### What you should do
Your answer must be a single number: how many lines in the records include the word "from".

#### Provided records ####

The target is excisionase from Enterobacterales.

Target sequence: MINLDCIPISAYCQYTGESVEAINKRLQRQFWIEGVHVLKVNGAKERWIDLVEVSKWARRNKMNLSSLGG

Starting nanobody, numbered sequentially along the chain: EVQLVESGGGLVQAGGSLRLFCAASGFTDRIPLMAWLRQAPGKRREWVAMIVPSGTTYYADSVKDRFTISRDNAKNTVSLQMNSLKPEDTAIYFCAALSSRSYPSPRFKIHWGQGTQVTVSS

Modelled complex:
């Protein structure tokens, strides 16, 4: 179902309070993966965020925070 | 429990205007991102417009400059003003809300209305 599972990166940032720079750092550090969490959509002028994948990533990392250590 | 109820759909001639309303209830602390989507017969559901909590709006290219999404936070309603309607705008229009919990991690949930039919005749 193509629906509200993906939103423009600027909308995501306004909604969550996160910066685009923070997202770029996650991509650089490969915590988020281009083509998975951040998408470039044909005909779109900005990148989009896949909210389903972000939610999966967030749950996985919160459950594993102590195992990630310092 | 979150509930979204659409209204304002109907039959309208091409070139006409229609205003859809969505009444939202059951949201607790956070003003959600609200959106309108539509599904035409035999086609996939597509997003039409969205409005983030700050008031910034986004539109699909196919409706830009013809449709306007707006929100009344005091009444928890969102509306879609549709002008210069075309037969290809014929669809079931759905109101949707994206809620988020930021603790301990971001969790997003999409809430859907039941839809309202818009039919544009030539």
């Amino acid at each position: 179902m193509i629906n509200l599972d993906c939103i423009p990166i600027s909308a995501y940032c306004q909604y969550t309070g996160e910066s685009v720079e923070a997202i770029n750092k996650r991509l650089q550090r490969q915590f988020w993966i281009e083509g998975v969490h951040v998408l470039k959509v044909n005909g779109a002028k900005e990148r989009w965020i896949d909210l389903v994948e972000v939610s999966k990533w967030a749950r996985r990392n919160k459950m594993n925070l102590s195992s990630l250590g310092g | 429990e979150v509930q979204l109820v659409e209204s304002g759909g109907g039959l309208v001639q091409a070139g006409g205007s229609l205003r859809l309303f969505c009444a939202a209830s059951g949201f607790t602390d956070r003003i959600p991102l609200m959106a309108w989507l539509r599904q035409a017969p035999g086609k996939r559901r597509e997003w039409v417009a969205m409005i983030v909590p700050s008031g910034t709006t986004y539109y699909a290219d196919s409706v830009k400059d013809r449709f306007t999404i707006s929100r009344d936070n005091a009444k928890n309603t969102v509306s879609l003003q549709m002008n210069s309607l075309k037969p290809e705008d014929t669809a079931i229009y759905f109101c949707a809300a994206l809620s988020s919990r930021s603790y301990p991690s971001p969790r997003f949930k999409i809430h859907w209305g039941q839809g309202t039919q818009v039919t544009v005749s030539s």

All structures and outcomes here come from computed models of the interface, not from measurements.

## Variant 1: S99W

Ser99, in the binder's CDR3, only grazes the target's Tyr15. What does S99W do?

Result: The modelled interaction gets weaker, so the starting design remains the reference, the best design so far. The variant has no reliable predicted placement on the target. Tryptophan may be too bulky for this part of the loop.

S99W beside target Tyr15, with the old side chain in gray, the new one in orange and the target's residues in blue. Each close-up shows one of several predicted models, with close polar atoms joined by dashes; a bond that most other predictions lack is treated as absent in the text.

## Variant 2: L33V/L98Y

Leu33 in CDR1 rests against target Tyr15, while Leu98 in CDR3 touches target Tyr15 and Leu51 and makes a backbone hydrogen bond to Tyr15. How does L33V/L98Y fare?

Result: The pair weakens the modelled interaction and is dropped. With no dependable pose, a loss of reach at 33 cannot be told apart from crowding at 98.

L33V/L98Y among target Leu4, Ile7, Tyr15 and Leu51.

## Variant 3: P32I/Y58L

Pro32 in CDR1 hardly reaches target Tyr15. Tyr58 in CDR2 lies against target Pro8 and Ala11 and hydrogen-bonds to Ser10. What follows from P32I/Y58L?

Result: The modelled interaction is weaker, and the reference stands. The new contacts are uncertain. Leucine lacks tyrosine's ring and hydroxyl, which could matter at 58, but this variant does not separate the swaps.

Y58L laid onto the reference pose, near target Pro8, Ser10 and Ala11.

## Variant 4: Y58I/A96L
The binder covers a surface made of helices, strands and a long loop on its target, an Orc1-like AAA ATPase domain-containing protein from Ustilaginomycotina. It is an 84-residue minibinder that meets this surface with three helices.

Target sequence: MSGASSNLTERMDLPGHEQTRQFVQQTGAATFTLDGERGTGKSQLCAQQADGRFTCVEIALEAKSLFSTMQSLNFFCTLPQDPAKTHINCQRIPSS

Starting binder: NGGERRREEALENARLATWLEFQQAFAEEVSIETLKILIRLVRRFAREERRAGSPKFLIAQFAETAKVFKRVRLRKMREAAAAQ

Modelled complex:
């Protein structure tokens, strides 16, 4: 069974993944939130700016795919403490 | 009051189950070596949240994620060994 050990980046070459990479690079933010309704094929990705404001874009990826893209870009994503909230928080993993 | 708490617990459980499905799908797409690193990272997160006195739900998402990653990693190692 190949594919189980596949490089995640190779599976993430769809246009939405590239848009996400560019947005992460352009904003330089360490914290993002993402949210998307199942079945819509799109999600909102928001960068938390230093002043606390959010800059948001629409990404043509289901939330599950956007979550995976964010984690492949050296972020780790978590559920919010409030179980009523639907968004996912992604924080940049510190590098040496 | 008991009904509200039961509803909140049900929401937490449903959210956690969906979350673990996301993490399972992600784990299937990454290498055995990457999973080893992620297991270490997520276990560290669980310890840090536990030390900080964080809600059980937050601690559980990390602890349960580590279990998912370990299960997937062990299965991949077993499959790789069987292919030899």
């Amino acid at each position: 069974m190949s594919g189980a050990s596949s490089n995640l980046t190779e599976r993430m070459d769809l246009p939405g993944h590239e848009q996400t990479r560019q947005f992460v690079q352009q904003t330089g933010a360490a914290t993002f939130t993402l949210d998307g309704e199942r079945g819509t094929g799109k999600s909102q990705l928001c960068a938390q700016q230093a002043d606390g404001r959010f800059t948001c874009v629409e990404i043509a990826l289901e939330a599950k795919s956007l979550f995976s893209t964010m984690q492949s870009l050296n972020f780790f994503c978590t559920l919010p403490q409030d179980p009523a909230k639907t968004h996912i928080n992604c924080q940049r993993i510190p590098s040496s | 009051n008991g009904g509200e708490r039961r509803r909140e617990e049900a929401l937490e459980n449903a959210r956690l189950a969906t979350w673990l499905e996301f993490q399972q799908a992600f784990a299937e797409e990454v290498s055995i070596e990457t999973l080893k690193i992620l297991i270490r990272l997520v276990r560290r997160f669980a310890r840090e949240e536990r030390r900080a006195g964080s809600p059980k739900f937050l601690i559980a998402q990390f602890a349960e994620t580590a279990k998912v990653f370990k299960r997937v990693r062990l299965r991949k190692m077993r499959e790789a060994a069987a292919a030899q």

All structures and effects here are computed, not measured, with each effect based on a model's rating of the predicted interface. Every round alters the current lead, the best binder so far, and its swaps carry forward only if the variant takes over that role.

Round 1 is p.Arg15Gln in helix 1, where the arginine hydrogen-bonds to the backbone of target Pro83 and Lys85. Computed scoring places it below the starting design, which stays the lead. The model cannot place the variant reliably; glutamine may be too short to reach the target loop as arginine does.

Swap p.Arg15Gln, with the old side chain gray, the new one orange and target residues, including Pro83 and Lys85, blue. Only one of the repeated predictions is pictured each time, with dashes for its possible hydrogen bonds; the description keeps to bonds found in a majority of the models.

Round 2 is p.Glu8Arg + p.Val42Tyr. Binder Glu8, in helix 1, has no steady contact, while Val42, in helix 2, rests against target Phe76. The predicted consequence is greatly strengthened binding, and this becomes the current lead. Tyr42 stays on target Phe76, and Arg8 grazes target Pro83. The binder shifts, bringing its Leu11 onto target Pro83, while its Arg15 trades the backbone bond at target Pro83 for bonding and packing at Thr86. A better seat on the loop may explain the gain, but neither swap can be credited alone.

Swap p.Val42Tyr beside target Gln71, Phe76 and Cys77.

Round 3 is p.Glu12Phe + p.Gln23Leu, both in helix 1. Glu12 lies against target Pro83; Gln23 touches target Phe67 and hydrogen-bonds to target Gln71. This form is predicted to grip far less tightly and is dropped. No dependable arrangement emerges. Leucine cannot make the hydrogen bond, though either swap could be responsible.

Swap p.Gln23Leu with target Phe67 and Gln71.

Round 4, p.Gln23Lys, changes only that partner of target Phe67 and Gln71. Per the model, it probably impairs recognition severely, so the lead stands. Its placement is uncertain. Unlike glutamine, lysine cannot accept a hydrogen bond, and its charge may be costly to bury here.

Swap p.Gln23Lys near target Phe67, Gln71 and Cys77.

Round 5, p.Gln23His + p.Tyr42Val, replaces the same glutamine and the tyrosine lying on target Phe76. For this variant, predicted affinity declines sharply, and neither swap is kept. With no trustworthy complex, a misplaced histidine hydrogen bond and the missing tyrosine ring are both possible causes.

####

### Task answer
5